The controversial Common Core standards, enacted in 2009, set common maths and English standards for K-12 in most U.S. states. Some parents and teachers have attacked the standards for creating a one-size-fits-all education model that doesn’t always benefit students.
Louisiana had been developing Common Core-aligned tests with a group of states called the Partnership for Assessment of Readiness for College and Careers (PARCC), but now Jindal intends to cut ties with that group.
Jindal — who may be considering a run for president — criticised the Common Core as a federal infringement on states’ rights to have local say over education.
“The federal government would like to assert control of our educational system and rush implementation of a one-size-fits-all set of standards that raises a lot of serious concerns,” Jindal said at a Wednesday news conference, according to The Times. “We’re very alarmed about choice and local control over curriculum being taken away from our parents and from our educators.”
The governor denounced the standards as a violation of the 10th Amendment, which defines the powers of the federal and state governments. “If other states want to give up their 10th Amendment rights, that’s fine. We’re not doing that in Louisiana,” Jindal said.

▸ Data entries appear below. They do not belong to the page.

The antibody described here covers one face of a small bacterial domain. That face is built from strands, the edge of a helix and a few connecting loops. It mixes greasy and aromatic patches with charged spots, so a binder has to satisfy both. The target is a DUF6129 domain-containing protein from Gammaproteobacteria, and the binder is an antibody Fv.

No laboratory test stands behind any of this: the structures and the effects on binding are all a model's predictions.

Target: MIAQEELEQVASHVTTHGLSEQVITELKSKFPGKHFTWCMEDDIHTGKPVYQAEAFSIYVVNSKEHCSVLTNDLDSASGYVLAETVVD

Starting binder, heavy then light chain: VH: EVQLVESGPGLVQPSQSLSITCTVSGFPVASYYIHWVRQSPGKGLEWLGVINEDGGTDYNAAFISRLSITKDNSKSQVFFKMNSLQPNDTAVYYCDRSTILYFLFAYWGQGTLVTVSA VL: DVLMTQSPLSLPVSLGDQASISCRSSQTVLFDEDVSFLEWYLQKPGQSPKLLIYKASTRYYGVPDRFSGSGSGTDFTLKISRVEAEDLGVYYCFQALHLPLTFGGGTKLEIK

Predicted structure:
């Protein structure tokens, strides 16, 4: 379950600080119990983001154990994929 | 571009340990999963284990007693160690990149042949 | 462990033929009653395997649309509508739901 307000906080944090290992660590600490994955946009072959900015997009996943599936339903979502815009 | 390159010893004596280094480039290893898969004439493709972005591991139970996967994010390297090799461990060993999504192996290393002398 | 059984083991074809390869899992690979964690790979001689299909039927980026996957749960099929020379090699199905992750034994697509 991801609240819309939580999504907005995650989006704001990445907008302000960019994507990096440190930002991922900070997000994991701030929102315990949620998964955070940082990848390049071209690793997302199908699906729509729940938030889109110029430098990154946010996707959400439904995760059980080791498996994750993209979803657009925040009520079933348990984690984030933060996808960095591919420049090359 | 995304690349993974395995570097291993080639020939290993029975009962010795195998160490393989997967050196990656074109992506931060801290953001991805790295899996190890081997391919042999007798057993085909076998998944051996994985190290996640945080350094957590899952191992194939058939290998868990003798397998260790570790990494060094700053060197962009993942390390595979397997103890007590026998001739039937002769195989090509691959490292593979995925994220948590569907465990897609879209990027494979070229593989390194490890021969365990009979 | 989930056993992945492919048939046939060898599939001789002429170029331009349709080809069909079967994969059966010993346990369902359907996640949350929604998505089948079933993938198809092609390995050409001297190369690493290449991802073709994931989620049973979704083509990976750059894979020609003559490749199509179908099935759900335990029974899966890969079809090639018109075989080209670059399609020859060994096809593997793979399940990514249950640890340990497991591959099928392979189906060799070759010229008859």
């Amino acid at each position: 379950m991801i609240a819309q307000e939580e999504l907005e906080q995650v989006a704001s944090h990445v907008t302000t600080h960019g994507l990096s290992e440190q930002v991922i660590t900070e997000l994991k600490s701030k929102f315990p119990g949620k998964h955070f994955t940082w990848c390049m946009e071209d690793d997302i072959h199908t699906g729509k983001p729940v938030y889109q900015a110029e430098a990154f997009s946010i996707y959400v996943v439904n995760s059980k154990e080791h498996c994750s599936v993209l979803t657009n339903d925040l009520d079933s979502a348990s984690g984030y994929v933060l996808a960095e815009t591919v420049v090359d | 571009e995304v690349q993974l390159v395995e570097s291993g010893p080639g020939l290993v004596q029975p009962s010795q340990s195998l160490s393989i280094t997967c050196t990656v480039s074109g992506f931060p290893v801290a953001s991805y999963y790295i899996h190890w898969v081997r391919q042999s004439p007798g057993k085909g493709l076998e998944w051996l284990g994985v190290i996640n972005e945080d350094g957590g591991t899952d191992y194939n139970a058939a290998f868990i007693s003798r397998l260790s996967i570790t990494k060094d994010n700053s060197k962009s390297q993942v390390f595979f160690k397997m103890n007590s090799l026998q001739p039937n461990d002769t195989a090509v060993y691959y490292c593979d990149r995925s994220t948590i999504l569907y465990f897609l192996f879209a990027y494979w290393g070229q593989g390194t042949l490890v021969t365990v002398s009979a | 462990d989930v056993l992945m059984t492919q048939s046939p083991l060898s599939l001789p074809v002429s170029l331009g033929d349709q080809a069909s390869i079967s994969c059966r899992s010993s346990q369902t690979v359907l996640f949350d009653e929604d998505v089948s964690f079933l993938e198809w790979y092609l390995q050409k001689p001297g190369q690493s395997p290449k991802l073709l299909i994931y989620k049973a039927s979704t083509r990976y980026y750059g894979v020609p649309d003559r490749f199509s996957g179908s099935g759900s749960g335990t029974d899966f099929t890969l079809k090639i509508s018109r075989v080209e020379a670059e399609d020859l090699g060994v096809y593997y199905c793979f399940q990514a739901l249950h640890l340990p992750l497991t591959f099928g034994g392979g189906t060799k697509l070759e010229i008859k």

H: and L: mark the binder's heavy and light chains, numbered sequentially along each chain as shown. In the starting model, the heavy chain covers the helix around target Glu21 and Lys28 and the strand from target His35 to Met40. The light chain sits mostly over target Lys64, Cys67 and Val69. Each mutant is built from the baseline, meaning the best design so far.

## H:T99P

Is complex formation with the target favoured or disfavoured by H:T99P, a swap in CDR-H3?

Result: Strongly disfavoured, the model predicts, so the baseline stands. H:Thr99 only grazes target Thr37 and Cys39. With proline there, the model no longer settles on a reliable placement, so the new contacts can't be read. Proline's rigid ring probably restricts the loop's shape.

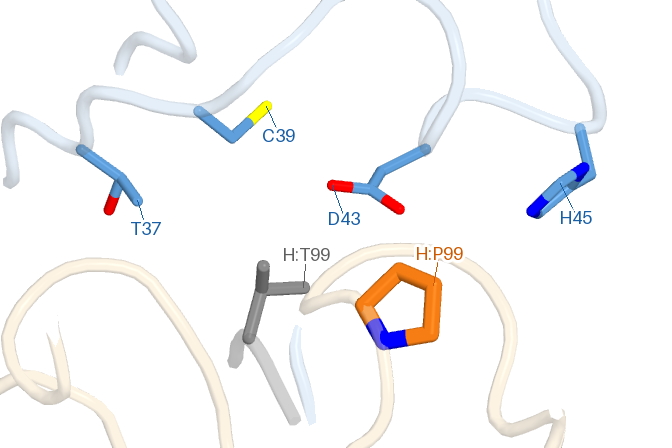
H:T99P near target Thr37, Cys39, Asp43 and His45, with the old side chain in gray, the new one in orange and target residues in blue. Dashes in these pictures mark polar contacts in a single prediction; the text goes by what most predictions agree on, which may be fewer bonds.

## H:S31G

Louisiana’s state legislature and education officials remain strong supporters of the Common Core, demonstrated when lawmakers voted overwhelmingly this year in favour of national standards, The Times reported. Now state education leaders are accusing Jindal of going behind their backs.
The president of Louisiana’s Board of Elementary and Secondary Education, Chas Roemer, says Jindal’s efforts are politically motivated, calling his announcement “a political manoeuvre because of his politics that are national in scope and are focused on a very particular portion of the vote in this country.” Roemer and the state’s superintendent of schools declared that Louisiana will keep Common Core and continue working with the PARCC testing group because the governor doesn’t have authority to impose the changes.

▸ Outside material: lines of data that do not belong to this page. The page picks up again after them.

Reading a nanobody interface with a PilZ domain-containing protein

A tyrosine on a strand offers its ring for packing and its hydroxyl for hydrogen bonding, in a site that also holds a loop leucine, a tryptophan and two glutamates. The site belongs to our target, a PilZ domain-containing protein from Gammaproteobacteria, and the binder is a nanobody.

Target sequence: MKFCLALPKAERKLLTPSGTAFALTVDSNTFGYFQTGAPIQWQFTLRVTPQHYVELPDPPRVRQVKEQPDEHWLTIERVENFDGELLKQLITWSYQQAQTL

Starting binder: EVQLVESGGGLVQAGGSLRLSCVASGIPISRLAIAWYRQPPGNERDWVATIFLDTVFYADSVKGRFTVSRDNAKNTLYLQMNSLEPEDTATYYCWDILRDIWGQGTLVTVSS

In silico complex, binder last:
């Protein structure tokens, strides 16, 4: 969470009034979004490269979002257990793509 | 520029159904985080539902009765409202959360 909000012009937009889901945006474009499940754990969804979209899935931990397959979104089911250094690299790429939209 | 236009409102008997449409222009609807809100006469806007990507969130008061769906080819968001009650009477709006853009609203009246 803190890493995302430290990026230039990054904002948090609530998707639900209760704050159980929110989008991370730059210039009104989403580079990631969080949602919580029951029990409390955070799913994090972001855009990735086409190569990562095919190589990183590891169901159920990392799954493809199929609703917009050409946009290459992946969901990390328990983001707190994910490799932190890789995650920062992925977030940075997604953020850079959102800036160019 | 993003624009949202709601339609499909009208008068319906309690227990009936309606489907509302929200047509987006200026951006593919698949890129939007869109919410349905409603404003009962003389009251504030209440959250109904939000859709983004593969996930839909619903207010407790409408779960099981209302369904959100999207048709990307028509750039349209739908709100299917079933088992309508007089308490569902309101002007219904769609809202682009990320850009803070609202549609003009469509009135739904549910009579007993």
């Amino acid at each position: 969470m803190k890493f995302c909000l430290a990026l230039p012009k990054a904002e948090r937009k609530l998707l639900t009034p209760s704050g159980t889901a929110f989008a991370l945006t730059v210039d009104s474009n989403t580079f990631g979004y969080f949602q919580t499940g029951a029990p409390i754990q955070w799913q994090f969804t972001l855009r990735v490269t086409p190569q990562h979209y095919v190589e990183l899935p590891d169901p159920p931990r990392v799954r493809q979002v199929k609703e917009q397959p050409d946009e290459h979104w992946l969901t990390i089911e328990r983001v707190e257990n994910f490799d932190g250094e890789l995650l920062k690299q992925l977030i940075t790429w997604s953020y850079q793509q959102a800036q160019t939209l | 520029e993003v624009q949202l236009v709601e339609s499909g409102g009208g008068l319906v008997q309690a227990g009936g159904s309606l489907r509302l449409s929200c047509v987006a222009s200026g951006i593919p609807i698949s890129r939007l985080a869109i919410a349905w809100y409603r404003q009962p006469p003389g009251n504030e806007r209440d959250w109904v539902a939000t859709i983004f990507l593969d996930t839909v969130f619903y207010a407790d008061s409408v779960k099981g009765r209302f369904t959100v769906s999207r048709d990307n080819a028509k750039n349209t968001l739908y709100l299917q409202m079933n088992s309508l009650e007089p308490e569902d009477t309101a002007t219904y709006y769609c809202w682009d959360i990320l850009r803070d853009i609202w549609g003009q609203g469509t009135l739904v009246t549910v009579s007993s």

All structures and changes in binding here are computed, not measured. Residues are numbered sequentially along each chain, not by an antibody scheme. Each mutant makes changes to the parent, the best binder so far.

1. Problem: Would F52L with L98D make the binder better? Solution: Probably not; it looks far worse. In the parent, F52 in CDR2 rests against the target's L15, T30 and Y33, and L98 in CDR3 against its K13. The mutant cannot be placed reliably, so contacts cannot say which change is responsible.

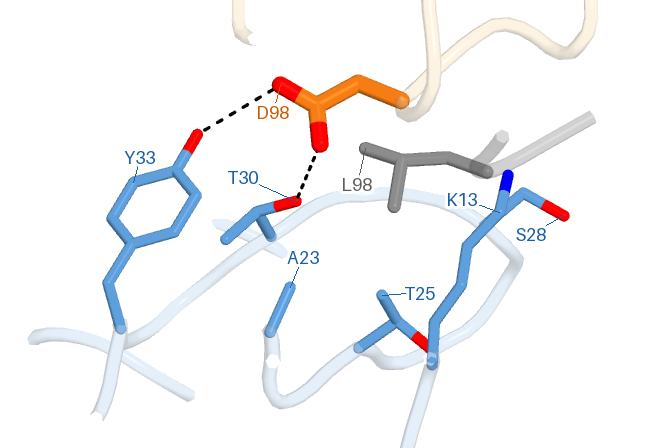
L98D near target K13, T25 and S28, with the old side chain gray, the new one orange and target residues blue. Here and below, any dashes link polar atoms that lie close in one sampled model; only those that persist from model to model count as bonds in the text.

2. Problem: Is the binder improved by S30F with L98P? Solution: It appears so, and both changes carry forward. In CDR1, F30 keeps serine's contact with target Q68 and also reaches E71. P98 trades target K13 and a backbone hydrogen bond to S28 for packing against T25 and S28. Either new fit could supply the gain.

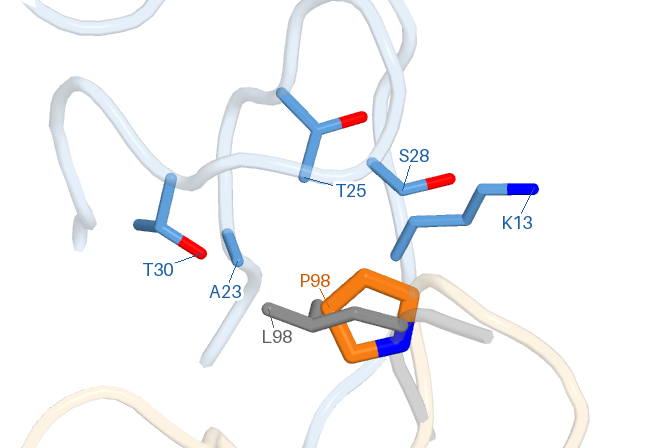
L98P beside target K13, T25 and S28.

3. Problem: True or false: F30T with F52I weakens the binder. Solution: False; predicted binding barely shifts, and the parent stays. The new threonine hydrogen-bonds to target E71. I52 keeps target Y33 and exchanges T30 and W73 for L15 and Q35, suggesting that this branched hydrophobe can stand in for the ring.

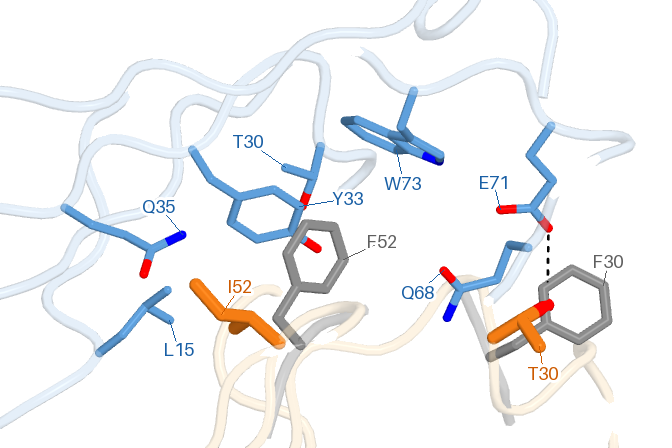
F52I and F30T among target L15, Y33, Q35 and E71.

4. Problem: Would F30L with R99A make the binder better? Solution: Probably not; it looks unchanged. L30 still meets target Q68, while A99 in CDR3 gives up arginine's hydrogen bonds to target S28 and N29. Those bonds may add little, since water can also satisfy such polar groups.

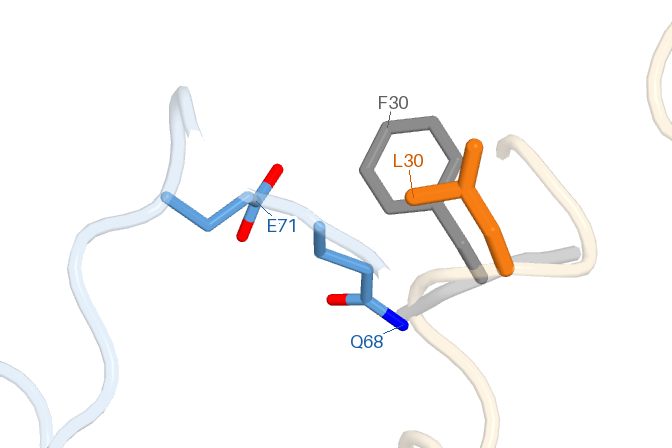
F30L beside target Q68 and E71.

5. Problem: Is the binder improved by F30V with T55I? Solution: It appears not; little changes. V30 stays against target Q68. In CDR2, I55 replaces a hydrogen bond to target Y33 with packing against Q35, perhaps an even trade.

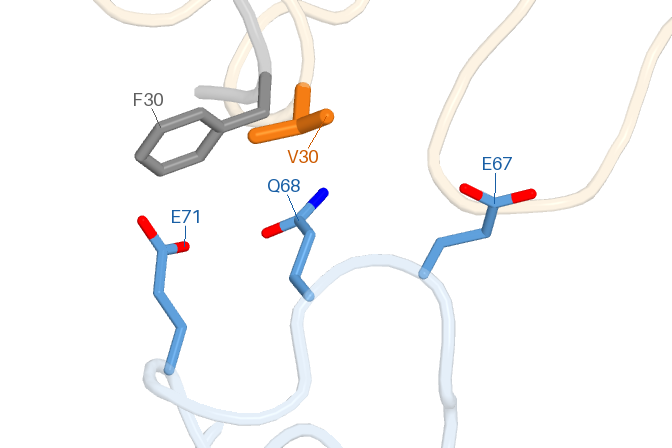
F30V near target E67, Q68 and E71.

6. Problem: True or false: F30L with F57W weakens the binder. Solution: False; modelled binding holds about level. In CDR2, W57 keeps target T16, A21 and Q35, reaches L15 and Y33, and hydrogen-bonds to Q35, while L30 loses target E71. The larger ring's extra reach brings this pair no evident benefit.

Initially, 45 states including Louisiana adopted the Common Core. Alaska, Texas, Nebraska, and Virginia never adopted them, while Minnesota only adopted them for English, according to NPR. But many conservative groups are concerned it means greater federal interference in education, while the nation’s largest teachers’ union has protested the way the standards have been implemented.
The Common Core standards were developed by the nation’s governors and education commissioners through the organisations Council of Chief State School Officers and the National Governors Association Center for Best Practices. The federal government wasn’t directly involved in that process, although it has supported the standards with some funding, according to U.S. News and World Report.
Three states have since dropped the Common Core, most recently South Carolina in May and Oklahoma this month.
But unlike in those states where the governors had the approval of their state legislatures, Jindal is acting alone in his announcement. The Times points out that his decision has set the stage for a possible legal challenge from other state officials.